His championing of annexation appears to have led to an unusually high turnout among Israeli Arab voters, many of whom are particularly incensed by a clause in the Trump plan that provides for the possible re-designation of some Arab areas just inside northern and central Israel to become part of a future Palestinian entity in the West Bank. But the rise of the Joint List, which could have badly hurt Netanyahu on Monday, seems to have been more than offset by the increased turnout for his own Likud. Even the right-wing’s own embarrassing tape-recording, in which an aide to Netanyahu declares that “hate is what unites our camp,” evidently did little if any significant damage.

Legal battles ahead

In acute contrast to September’s result, in which the right-wing and Orthodox bloc mustered only 55 seats, Netanyahu and his supporters began celebrating the moment that all three TV exit polls at 10 p.m. gave their alliance a predicted 60 of the Knesset’s 120 seats.
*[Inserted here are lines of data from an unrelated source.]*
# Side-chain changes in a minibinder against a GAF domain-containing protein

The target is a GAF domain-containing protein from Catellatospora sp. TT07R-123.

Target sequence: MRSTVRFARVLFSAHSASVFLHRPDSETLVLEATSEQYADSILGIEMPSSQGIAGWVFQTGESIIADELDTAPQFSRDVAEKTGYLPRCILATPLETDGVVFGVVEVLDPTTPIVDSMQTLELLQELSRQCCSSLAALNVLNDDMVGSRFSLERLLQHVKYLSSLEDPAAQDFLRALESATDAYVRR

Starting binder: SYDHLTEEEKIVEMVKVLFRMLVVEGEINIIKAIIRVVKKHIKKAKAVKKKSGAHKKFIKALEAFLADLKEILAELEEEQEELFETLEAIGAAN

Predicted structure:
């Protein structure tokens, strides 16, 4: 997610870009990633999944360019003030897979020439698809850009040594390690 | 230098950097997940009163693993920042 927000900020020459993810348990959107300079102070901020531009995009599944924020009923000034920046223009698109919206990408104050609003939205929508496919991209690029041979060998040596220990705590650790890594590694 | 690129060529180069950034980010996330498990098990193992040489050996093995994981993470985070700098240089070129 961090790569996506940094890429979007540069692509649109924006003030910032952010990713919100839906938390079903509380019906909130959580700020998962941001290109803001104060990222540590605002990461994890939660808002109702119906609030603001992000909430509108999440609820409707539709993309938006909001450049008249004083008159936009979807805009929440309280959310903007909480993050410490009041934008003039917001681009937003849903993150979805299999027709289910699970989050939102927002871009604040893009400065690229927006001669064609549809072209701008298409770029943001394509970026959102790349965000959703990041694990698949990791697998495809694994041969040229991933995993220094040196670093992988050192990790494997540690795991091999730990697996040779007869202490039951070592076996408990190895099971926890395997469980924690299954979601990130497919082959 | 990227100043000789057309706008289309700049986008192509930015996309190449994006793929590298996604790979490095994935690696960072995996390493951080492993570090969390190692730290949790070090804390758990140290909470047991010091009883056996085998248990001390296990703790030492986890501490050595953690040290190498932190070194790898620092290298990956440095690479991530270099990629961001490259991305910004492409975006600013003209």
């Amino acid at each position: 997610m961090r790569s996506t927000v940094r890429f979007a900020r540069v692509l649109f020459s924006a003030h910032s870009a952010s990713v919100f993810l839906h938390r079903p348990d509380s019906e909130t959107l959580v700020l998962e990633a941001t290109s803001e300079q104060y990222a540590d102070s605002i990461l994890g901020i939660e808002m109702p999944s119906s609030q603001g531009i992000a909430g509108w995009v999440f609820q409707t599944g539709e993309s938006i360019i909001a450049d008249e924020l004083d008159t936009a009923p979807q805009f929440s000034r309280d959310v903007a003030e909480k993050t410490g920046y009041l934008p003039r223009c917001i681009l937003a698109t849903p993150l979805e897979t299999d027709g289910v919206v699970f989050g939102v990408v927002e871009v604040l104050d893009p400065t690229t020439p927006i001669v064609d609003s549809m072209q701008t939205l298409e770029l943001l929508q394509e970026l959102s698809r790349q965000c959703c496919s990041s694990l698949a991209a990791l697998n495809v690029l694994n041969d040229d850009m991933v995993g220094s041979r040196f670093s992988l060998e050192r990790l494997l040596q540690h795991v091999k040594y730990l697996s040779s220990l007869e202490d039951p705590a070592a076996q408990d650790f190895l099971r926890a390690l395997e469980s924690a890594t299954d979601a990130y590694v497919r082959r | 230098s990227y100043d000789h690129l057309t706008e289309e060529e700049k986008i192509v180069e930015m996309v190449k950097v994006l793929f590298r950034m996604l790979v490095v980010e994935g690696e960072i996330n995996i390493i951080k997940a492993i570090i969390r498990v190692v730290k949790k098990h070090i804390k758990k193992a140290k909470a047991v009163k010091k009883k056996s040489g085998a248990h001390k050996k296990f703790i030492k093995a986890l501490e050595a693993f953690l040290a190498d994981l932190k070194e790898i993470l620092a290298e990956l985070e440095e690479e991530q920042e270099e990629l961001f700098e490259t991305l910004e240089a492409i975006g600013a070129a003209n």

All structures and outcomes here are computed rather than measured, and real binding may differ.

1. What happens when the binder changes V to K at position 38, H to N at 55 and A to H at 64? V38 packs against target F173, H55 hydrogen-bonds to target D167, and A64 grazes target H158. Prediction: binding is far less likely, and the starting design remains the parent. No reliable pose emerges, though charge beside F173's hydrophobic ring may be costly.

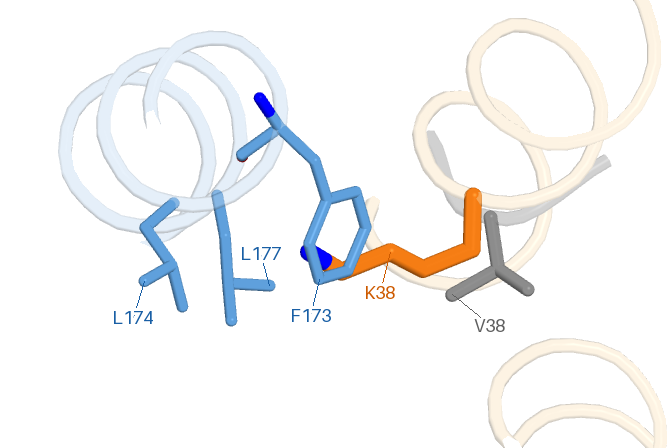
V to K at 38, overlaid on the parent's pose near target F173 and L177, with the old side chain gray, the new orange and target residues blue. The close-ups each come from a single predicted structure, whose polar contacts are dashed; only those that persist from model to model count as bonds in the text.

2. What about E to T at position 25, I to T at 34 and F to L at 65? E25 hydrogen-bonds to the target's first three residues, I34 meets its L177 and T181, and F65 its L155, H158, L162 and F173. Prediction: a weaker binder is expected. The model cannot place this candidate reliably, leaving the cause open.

Again assuming the final results are similar, Netanyahu is emphatically back in command of Israel; he’s the leader who’ll be invited by President Reuven Rivlin to form the next coalition. But what that also means is that Israeli politics may now move quickly into the legal realm.

The prime minister and his supporters are adamant that there is nothing in Israeli law to prevent a prime minister who has been indicted from forming and then heading a new government. The Supreme Court, however, chose not to issue a definitive ruling on the matter in recent months, when the issue was only theoretical. Now, it has become practical and urgent.